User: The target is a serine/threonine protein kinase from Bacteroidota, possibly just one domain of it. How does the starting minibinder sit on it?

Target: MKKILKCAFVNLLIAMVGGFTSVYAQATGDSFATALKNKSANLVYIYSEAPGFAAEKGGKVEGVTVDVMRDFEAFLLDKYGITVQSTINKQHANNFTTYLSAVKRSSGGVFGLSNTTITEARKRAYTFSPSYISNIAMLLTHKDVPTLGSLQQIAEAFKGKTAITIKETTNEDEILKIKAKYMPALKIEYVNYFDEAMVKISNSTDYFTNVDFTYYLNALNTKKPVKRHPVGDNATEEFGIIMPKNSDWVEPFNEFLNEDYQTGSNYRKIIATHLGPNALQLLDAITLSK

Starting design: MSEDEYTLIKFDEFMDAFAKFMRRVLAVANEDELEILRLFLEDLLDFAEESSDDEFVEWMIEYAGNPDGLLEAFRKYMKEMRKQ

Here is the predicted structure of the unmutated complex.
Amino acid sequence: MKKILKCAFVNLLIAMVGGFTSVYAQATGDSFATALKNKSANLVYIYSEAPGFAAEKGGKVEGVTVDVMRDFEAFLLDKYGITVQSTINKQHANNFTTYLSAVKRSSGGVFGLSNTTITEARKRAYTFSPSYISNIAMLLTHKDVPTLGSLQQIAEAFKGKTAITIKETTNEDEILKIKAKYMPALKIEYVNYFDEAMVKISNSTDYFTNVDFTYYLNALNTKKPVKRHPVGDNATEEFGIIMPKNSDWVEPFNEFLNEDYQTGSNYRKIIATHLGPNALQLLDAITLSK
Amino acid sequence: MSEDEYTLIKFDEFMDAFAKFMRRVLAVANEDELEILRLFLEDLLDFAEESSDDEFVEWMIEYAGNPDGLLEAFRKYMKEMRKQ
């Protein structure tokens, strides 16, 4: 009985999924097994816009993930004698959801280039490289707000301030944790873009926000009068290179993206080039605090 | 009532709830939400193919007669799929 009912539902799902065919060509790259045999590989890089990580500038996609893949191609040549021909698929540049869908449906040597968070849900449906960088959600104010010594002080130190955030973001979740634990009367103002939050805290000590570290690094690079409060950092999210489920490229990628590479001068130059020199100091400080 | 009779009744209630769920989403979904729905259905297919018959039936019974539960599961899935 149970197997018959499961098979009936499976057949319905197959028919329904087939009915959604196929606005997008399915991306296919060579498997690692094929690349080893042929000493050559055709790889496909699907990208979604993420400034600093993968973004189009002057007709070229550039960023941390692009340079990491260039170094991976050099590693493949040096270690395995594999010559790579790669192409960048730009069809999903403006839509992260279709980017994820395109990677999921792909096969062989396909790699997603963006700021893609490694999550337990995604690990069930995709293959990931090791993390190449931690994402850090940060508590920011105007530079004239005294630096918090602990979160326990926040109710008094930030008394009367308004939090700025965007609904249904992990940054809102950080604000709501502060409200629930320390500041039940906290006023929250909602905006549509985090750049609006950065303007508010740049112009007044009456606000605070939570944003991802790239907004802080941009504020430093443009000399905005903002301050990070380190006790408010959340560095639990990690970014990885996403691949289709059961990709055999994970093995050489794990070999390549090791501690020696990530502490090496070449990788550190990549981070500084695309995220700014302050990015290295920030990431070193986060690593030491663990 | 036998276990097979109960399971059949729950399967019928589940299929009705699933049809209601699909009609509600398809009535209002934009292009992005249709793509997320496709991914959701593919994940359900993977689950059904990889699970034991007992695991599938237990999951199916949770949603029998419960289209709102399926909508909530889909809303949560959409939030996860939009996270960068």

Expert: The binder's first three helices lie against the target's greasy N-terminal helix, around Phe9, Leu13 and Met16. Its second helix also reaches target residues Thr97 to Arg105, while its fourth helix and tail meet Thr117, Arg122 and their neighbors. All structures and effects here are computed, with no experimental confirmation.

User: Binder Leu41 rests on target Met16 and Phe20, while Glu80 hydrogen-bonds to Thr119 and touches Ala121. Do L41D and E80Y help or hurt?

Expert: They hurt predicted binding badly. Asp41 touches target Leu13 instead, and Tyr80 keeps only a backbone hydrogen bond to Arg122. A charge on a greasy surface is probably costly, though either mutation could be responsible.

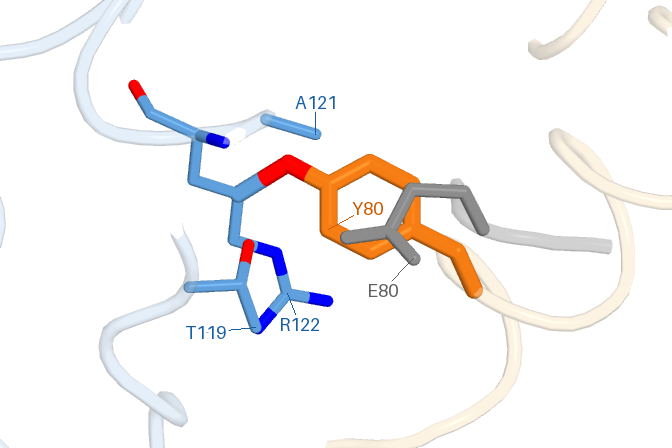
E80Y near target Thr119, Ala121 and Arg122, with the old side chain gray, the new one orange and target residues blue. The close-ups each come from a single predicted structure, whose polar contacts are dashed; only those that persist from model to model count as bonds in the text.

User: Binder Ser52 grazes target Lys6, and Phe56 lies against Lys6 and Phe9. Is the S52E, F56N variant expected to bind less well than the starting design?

--------------------------------------------------

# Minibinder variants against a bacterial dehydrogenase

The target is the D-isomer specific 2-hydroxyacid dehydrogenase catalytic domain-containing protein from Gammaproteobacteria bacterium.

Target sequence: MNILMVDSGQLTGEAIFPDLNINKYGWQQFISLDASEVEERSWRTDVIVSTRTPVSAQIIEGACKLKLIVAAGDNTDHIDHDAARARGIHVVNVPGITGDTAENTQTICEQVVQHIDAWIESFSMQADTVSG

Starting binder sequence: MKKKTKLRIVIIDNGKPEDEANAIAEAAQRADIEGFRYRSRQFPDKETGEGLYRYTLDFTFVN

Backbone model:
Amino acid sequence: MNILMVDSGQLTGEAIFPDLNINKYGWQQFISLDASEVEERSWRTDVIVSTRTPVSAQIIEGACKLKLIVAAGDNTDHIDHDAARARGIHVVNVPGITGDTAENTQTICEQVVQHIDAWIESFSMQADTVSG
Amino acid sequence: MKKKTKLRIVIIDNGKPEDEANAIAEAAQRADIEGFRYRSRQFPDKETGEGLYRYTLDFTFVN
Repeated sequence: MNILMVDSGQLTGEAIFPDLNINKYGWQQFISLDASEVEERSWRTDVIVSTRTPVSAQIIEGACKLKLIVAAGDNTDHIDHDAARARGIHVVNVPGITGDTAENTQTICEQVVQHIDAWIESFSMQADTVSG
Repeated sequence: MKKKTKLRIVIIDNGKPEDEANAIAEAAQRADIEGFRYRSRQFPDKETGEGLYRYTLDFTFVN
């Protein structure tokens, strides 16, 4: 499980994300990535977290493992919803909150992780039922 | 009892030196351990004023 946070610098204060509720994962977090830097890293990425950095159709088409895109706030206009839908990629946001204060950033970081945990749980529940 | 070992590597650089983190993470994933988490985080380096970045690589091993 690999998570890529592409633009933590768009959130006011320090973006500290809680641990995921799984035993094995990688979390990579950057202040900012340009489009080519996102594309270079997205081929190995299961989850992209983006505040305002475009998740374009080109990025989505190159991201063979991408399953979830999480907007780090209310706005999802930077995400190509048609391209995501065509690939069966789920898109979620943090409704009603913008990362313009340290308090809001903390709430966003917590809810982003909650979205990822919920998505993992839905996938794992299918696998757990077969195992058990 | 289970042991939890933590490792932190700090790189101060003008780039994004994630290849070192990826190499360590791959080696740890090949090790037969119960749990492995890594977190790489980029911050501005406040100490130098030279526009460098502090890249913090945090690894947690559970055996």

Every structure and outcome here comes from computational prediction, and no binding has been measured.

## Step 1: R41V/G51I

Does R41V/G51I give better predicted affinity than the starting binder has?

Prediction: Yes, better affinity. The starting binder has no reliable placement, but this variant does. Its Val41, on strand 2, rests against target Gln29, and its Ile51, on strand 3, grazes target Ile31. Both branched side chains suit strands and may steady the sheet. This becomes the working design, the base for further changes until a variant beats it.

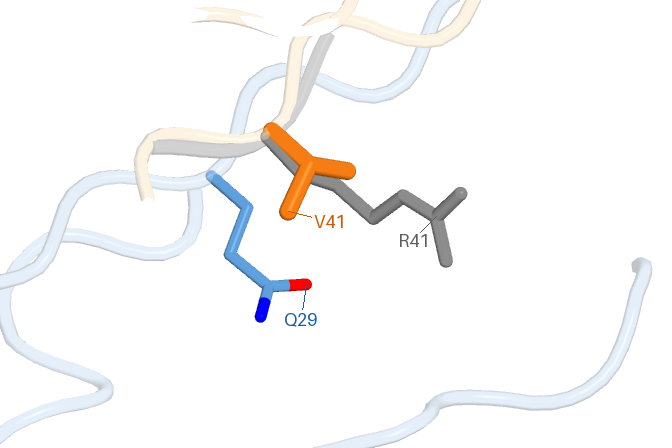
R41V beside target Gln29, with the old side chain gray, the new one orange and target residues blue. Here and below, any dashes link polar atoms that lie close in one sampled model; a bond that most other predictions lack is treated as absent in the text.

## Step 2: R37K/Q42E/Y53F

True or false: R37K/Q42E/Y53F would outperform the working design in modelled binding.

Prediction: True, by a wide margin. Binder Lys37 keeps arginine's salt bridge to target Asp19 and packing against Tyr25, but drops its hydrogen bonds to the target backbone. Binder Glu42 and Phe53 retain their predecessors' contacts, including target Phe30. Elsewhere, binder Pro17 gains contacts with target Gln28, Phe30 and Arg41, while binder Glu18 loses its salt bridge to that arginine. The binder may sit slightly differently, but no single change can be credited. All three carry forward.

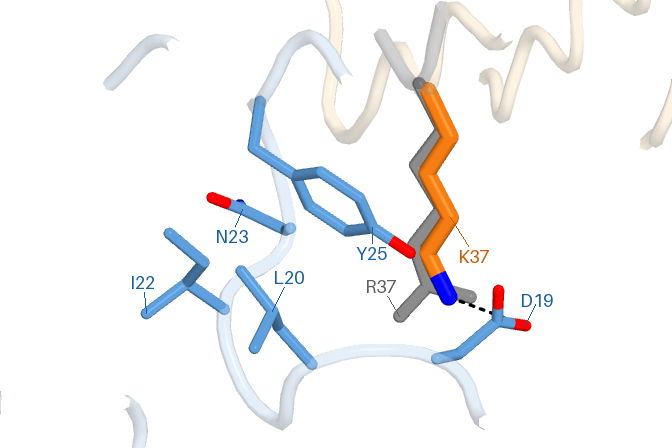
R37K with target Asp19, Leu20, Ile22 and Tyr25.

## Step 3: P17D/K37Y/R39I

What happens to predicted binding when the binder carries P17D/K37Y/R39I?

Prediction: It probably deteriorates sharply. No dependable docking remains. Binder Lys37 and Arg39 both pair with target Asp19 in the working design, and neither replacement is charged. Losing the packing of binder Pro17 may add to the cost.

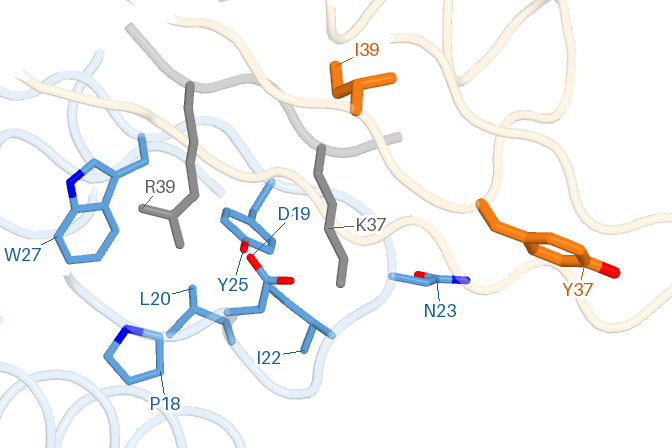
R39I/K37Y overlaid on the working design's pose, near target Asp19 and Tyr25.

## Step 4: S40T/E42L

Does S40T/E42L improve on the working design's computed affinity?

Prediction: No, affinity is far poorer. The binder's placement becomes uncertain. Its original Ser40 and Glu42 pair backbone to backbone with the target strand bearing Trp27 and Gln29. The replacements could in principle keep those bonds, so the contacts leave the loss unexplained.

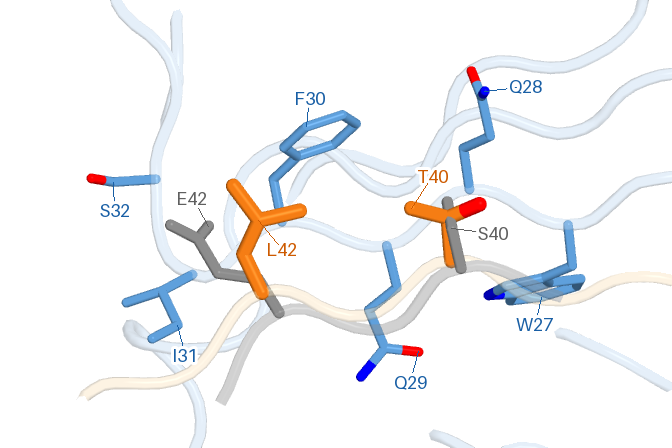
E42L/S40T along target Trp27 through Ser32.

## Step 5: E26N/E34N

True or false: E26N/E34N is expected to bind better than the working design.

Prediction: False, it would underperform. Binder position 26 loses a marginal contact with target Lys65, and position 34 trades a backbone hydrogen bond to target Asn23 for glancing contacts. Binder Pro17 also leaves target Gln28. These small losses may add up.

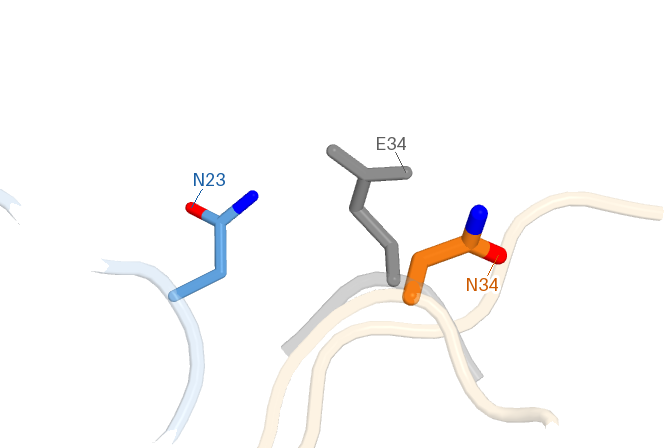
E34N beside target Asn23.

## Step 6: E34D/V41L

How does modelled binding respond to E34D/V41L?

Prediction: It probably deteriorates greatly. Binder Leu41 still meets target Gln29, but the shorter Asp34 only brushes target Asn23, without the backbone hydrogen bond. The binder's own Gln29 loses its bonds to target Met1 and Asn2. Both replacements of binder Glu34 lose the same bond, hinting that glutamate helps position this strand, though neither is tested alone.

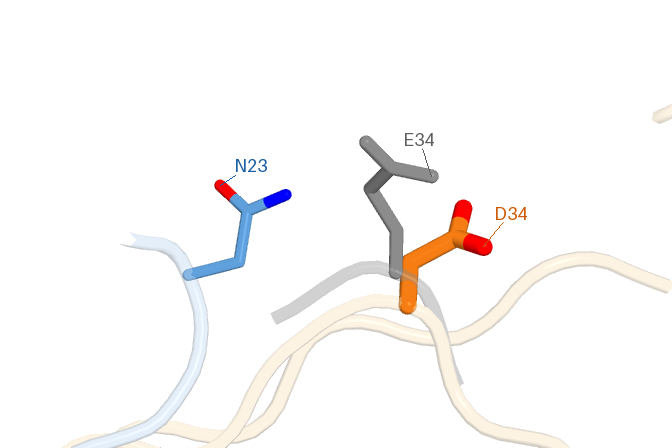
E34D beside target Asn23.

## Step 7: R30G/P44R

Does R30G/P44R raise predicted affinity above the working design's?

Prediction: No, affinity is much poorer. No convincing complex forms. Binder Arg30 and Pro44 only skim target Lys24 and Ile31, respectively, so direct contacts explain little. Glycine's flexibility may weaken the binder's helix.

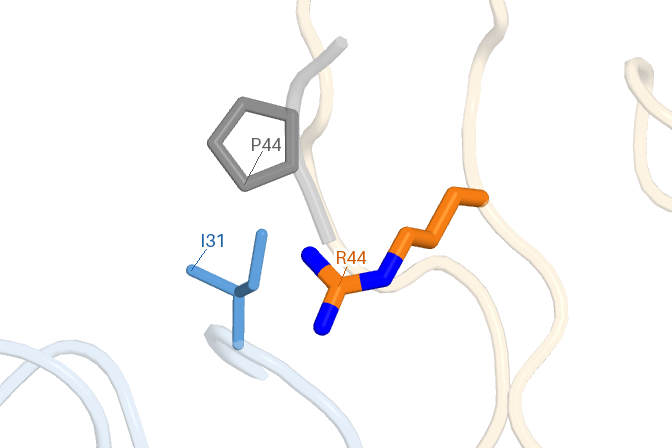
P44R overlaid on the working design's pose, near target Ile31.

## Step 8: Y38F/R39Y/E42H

--------------------------------------------------

### WORK TO COMPLETE
Give the exact lines, and only those, from the line containing "The target is the" through the line containing "Does R41V/G51I give" in the entries above.

### SOLUTION FOR THIS PROBLEM
The target is the D-isomer specific 2-hydroxyacid dehydrogenase catalytic domain-containing protein from Gammaproteobacteria bacterium.

Target sequence: MNILMVDSGQLTGEAIFPDLNINKYGWQQFISLDASEVEERSWRTDVIVSTRTPVSAQIIEGACKLKLIVAAGDNTDHIDHDAARARGIHVVNVPGITGDTAENTQTICEQVVQHIDAWIESFSMQADTVSG

Starting binder sequence: MKKKTKLRIVIIDNGKPEDEANAIAEAAQRADIEGFRYRSRQFPDKETGEGLYRYTLDFTFVN

Backbone model:
Amino acid sequence: MNILMVDSGQLTGEAIFPDLNINKYGWQQFISLDASEVEERSWRTDVIVSTRTPVSAQIIEGACKLKLIVAAGDNTDHIDHDAARARGIHVVNVPGITGDTAENTQTICEQVVQHIDAWIESFSMQADTVSG
Amino acid sequence: MKKKTKLRIVIIDNGKPEDEANAIAEAAQRADIEGFRYRSRQFPDKETGEGLYRYTLDFTFVN
Repeated sequence: MNILMVDSGQLTGEAIFPDLNINKYGWQQFISLDASEVEERSWRTDVIVSTRTPVSAQIIEGACKLKLIVAAGDNTDHIDHDAARARGIHVVNVPGITGDTAENTQTICEQVVQHIDAWIESFSMQADTVSG
Repeated sequence: MKKKTKLRIVIIDNGKPEDEANAIAEAAQRADIEGFRYRSRQFPDKETGEGLYRYTLDFTFVN
């Protein structure tokens, strides 16, 4: 499980994300990535977290493992919803909150992780039922 | 009892030196351990004023 946070610098204060509720994962977090830097890293990425950095159709088409895109706030206009839908990629946001204060950033970081945990749980529940 | 070992590597650089983190993470994933988490985080380096970045690589091993 690999998570890529592409633009933590768009959130006011320090973006500290809680641990995921799984035993094995990688979390990579950057202040900012340009489009080519996102594309270079997205081929190995299961989850992209983006505040305002475009998740374009080109990025989505190159991201063979991408399953979830999480907007780090209310706005999802930077995400190509048609391209995501065509690939069966789920898109979620943090409704009603913008990362313009340290308090809001903390709430966003917590809810982003909650979205990822919920998505993992839905996938794992299918696998757990077969195992058990 | 289970042991939890933590490792932190700090790189101060003008780039994004994630290849070192990826190499360590791959080696740890090949090790037969119960749990492995890594977190790489980029911050501005406040100490130098030279526009460098502090890249913090945090690894947690559970055996």

Every structure and outcome here comes from computational prediction, and no binding has been measured.

## Step 1: R41V/G51I

Does R41V/G51I give better predicted affinity than the starting binder has?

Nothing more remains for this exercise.